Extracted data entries
--

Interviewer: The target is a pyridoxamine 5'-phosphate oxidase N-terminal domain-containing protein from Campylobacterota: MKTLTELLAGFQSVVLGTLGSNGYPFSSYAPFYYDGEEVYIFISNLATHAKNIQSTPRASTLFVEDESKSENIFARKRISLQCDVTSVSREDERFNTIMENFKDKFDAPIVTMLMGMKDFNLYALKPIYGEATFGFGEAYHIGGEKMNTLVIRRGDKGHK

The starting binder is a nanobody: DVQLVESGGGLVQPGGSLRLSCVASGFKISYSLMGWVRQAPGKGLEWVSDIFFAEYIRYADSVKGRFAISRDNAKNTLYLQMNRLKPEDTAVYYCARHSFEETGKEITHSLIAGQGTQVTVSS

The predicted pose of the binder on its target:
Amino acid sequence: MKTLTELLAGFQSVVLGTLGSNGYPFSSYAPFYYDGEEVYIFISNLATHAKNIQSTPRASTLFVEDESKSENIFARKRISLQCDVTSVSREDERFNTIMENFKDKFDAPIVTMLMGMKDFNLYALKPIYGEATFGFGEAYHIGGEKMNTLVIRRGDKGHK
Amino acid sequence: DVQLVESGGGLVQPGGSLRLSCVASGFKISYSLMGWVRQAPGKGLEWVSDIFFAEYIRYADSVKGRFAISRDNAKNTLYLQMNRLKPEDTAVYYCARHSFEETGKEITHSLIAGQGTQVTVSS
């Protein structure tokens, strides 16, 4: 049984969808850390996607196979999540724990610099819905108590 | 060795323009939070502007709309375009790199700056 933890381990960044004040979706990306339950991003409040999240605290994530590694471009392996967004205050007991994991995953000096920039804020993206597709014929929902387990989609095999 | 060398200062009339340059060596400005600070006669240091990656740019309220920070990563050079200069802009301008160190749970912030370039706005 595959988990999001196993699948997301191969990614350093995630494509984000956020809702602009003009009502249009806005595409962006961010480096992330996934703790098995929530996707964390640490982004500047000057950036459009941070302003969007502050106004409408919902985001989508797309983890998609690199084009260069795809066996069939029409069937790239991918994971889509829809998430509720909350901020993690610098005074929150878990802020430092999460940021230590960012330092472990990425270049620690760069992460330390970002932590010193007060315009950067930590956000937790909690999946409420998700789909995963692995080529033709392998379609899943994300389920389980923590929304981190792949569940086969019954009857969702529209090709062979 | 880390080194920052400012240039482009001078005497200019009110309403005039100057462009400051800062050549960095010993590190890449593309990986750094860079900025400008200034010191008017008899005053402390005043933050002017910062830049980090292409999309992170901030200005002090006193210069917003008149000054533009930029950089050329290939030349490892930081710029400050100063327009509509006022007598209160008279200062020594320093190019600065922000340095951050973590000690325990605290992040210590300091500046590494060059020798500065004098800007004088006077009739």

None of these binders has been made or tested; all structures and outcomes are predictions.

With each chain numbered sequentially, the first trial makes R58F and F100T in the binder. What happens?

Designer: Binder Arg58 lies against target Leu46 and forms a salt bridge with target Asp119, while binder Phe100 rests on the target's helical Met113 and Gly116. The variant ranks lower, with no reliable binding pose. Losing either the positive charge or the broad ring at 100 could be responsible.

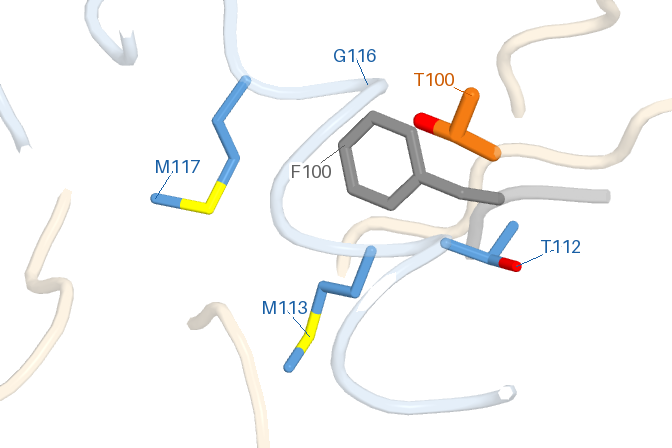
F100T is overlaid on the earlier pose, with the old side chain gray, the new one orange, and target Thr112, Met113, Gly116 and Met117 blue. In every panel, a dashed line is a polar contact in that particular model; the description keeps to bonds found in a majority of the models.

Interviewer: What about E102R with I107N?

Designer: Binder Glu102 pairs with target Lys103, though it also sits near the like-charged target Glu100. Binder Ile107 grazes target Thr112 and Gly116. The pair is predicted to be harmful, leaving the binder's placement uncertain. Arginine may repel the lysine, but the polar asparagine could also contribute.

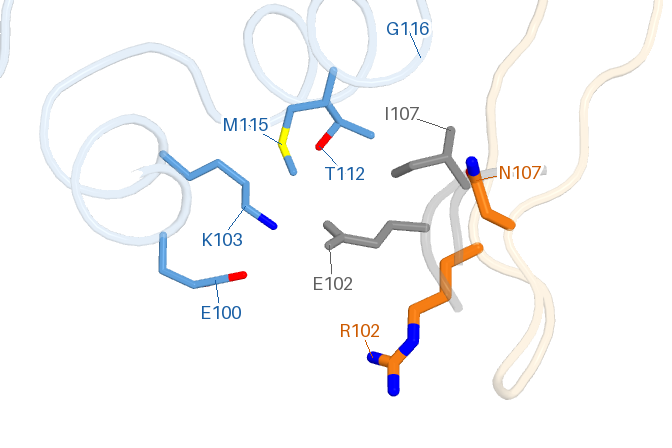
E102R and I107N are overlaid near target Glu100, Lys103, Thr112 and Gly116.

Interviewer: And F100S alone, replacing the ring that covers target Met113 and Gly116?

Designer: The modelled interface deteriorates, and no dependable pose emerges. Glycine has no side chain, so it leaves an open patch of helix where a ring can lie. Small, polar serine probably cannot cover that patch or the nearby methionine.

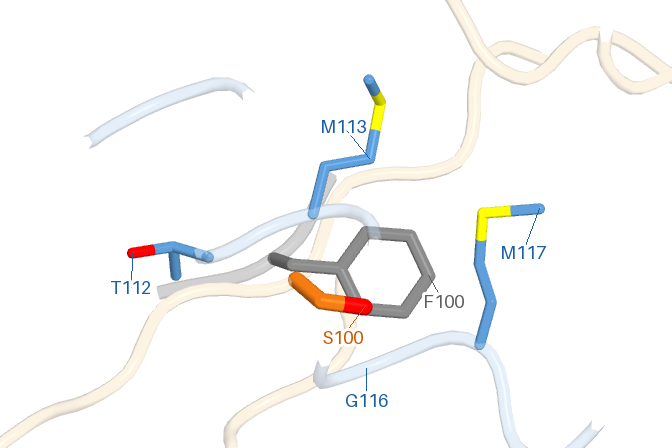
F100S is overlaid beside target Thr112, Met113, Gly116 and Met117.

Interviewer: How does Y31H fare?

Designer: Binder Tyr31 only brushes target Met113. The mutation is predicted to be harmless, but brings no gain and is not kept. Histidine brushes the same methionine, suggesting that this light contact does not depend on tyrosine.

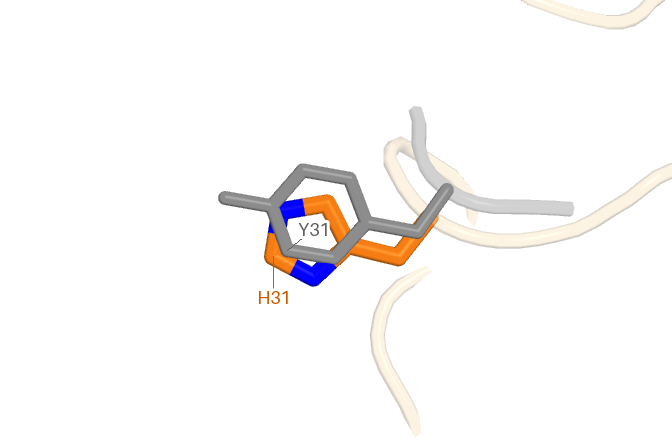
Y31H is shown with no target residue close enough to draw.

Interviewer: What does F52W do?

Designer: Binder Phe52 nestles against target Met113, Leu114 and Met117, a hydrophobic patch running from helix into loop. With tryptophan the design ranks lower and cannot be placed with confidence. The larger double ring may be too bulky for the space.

--

Task details |
Go through the lines above and tally those with the string "Designer". The total is all that is needed.

Exercise result |
5